**ACTIVITY**
Return, from the material below, each line in which the word "near" is present.
*** Block opens ***
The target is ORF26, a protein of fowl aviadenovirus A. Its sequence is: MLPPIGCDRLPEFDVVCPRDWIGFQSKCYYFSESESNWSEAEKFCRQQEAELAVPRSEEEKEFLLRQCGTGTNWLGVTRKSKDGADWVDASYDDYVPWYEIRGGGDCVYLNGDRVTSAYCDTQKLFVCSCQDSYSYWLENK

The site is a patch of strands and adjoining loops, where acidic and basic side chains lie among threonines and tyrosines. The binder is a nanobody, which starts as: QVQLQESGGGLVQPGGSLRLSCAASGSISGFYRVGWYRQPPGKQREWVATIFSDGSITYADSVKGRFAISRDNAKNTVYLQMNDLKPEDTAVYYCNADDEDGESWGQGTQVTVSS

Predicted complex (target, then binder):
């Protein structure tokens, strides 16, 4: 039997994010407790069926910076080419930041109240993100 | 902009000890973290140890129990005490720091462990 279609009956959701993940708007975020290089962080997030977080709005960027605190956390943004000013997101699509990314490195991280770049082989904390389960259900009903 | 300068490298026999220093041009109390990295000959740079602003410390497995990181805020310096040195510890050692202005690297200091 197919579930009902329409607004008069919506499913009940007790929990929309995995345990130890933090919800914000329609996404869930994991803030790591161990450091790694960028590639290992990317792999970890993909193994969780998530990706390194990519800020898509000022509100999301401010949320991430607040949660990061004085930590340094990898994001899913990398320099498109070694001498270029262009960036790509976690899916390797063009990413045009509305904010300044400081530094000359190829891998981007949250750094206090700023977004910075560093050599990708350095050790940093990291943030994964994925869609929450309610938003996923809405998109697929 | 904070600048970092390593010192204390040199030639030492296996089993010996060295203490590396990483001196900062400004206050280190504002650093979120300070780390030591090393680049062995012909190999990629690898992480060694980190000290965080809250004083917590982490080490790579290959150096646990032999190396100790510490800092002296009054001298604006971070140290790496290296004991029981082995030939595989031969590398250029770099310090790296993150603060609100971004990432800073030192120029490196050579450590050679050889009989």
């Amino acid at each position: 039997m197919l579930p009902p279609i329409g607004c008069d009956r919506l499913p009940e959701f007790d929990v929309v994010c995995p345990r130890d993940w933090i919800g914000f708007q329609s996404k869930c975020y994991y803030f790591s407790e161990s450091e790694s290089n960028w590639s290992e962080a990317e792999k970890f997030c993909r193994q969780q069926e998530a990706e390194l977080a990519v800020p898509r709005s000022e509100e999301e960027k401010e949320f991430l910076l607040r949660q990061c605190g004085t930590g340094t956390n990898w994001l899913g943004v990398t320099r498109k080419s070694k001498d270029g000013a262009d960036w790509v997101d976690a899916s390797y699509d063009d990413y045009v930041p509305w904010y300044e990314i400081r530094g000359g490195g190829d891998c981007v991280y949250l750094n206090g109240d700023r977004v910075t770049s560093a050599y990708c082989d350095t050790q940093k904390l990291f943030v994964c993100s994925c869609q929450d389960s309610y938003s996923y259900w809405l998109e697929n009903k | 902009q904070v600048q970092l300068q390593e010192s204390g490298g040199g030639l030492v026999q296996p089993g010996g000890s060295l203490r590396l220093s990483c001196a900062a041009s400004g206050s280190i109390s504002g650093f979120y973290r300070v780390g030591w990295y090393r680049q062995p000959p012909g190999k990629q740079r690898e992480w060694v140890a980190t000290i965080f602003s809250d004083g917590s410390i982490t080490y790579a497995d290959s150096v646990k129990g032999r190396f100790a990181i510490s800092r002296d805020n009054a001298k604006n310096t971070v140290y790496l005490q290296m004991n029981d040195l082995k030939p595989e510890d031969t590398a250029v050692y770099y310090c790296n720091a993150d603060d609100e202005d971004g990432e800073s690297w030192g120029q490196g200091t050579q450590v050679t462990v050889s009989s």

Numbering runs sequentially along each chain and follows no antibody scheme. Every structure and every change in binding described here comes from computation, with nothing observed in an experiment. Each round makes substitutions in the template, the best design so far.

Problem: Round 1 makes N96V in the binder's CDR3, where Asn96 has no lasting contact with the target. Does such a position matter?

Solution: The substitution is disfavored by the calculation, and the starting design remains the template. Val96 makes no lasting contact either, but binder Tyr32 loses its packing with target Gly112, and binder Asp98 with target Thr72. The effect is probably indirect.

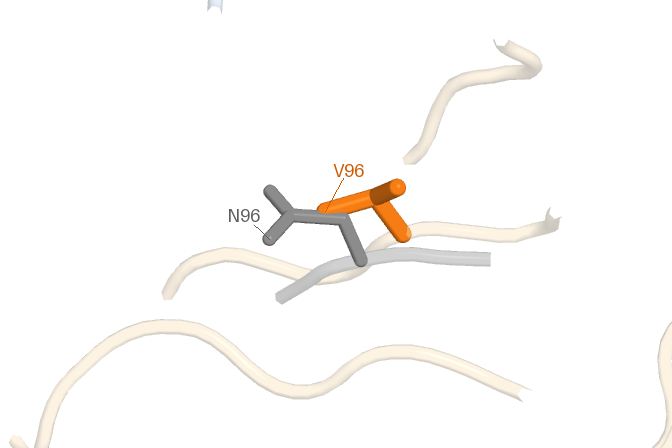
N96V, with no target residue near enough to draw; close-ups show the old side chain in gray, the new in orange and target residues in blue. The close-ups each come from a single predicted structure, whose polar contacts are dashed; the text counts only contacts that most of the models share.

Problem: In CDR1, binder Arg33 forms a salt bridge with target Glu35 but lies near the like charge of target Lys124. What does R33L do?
*** Block closes ***
**REPLY**
N96V, with no target residue near enough to draw; close-ups show the old side chain in gray, the new in orange and target residues in blue. The close-ups each come from a single predicted structure, whose polar contacts are dashed; the text counts only contacts that most of the models share.
Problem: In CDR1, binder Arg33 forms a salt bridge with target Glu35 but lies near the like charge of target Lys124. What does R33L do?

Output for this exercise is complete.